Aber die Mengen bleiben erheblich. Im vergangenen Jahr verkauften die Mitgliedstaaten der Europäischen Union fast 3.000 Tonnen Haiflossen in Länder außerhalb der EU – im Wert von rund 45 Milliarden Euro.

Blauhaie stellen mit 97 Prozent den Großteil der im EU-Raum wegen ihrer Flossen gefangenen und als Tiefkühlware verkauften Haie. Der Rest entfällt auf Kurzflossen-Makohaie.

Der deutliche Rückgang der Ausfuhren folgt auf eine Verschärfung des Übereinkommens über den internationalen Handel mit gefährdeten Arten. Für die Produzenten gelten nun strengere Kontrollen und Nachweispflichten.
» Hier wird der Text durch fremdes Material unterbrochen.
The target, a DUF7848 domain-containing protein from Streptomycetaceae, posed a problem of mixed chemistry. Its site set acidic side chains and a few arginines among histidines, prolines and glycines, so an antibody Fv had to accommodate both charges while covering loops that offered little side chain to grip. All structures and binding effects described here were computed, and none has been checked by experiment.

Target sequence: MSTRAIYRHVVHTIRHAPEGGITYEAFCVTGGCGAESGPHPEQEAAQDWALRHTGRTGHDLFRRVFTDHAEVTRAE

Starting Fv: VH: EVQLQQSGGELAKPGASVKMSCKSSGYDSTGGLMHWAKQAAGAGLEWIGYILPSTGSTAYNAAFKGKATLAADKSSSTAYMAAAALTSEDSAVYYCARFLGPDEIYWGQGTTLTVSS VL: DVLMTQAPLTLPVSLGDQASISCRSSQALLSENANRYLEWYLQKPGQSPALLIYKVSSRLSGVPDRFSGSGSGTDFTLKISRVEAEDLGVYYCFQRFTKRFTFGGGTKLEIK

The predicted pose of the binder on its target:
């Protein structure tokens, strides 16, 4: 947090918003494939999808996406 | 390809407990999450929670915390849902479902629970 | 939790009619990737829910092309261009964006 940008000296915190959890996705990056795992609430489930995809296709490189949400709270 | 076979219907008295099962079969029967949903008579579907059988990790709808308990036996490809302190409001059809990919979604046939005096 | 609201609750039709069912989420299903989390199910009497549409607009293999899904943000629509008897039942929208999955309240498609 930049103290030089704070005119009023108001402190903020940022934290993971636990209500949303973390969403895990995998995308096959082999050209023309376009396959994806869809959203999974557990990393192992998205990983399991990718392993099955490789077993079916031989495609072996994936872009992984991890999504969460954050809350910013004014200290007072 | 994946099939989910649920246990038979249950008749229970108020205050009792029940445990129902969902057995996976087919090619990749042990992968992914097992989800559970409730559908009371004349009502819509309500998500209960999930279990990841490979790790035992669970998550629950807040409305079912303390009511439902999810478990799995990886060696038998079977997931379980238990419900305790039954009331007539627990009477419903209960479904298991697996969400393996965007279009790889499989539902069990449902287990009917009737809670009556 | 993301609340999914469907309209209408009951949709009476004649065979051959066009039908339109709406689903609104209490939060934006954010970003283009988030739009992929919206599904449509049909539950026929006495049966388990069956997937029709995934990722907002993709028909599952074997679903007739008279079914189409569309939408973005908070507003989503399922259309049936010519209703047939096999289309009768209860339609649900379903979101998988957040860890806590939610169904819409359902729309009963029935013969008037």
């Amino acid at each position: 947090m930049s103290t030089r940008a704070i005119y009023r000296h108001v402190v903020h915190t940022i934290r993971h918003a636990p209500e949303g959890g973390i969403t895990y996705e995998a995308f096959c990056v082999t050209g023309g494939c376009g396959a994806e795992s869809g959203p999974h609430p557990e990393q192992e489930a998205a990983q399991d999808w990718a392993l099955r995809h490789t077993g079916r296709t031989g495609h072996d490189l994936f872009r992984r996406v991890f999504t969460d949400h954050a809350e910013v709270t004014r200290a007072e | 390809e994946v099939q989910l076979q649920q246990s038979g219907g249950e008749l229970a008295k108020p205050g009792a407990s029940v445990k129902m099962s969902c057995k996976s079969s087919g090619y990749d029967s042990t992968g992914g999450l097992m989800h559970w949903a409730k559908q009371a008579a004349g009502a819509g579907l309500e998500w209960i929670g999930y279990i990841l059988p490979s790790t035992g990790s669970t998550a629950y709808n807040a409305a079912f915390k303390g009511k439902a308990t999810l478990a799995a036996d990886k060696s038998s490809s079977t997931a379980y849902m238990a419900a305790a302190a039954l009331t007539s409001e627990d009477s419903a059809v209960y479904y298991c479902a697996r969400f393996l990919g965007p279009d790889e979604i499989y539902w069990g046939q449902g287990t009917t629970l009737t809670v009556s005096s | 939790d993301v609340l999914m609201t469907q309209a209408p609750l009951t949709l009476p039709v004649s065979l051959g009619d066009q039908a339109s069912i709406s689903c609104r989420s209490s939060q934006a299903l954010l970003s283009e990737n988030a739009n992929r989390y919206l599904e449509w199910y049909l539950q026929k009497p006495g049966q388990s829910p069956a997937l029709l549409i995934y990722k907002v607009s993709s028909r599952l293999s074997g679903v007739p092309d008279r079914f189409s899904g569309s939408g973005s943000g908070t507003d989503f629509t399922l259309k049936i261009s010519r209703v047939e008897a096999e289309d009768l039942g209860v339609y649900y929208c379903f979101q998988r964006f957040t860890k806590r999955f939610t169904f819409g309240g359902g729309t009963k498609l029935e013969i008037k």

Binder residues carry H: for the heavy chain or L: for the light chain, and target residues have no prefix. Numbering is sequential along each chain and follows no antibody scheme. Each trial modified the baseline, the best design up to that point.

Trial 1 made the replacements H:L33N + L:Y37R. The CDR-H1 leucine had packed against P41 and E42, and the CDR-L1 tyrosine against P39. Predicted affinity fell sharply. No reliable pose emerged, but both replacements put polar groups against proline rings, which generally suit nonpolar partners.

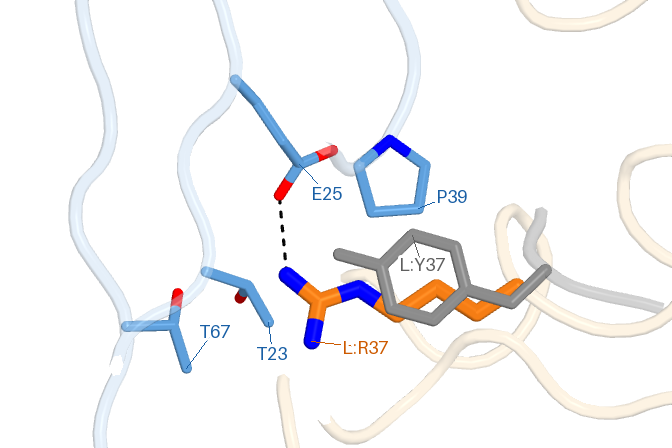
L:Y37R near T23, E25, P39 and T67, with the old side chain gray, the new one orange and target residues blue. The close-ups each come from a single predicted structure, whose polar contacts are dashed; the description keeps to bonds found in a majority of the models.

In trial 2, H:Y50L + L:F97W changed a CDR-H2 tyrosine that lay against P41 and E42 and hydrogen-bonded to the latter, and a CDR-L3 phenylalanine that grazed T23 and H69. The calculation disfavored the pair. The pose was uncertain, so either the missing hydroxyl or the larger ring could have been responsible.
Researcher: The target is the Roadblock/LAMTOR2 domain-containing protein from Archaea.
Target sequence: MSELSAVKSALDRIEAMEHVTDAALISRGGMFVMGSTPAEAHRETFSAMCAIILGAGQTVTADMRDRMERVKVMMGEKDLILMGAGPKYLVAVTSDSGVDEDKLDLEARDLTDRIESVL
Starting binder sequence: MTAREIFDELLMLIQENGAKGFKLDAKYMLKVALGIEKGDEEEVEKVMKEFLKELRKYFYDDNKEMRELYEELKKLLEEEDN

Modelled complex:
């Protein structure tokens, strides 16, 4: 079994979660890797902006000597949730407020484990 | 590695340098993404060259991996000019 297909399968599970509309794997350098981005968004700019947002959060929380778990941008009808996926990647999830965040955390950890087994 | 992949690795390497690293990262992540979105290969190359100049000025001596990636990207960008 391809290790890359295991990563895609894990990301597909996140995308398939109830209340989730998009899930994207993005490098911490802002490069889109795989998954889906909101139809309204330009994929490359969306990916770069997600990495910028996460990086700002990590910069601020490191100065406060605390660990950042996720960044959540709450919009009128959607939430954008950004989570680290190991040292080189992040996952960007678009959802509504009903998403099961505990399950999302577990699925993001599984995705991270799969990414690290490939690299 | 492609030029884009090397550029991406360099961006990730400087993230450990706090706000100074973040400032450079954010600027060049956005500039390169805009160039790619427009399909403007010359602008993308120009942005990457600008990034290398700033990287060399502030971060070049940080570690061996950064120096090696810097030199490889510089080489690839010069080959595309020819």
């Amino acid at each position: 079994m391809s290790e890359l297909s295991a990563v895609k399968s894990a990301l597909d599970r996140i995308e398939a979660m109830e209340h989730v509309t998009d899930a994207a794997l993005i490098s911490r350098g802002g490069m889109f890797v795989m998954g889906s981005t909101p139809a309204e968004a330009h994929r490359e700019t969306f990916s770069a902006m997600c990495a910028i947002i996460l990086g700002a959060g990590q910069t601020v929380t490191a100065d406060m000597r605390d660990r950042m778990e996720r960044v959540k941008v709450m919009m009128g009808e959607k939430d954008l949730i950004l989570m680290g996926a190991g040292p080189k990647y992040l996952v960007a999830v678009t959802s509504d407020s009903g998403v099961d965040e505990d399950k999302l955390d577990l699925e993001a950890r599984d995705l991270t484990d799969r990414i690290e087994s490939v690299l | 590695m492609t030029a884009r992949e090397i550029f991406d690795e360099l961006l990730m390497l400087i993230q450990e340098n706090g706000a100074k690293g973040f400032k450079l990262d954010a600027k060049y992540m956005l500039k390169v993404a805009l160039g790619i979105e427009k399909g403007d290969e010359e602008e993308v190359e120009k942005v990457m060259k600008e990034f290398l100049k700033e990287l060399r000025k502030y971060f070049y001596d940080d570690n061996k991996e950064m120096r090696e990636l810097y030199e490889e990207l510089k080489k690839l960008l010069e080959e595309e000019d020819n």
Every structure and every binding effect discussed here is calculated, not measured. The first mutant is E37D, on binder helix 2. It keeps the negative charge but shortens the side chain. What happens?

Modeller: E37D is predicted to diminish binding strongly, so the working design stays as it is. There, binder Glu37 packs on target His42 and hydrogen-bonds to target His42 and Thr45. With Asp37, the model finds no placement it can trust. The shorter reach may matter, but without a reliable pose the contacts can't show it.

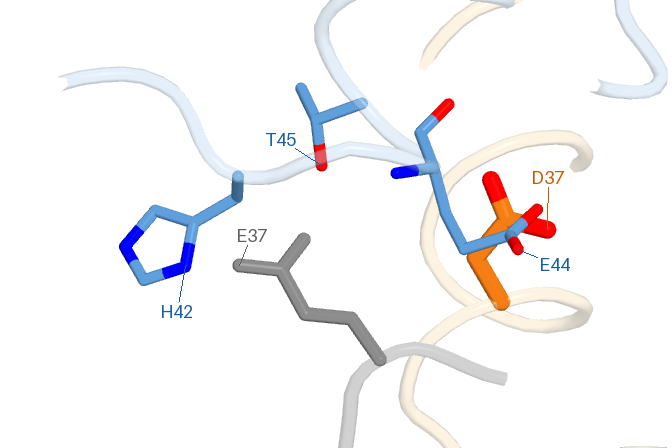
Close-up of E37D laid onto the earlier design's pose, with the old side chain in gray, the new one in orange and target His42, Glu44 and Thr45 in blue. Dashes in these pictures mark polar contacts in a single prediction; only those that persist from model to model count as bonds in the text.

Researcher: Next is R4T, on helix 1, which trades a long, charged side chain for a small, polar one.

Das Abkommen hat die Liste der geschützten Arten zudem um 60 weitere Haiarten erweitert – Blauhaie gehören jedoch nicht dazu.

Ein Blauhai
Ein Blauhai Canva

Spanien ist mit großem Abstand der größte europäische Exporteur. Das geht aus einer Studie des International Fund for Animal Welfare (IFAW) für den Zeitraum 2003 bis 2020 hervor.

Der Studie zufolge exportierte Spanien in diesem Zeitraum mindestens 52.000 Tonnen Haiflossen in Länder außerhalb der EU.

Auch Portugal, die Niederlande, Frankreich und Italien exportieren Haiflossen, allerdings in deutlich geringeren Mengen.

Der Großteil der Exporte geht nach Singapur und in die Volksrepublik China; beide Länder kaufen jeweils rund 40 Prozent der Gesamtmenge. Der Rest entfällt auf Japan (2,5 Prozent), Hongkong (13 Prozent) und Vietnam (ein Prozent).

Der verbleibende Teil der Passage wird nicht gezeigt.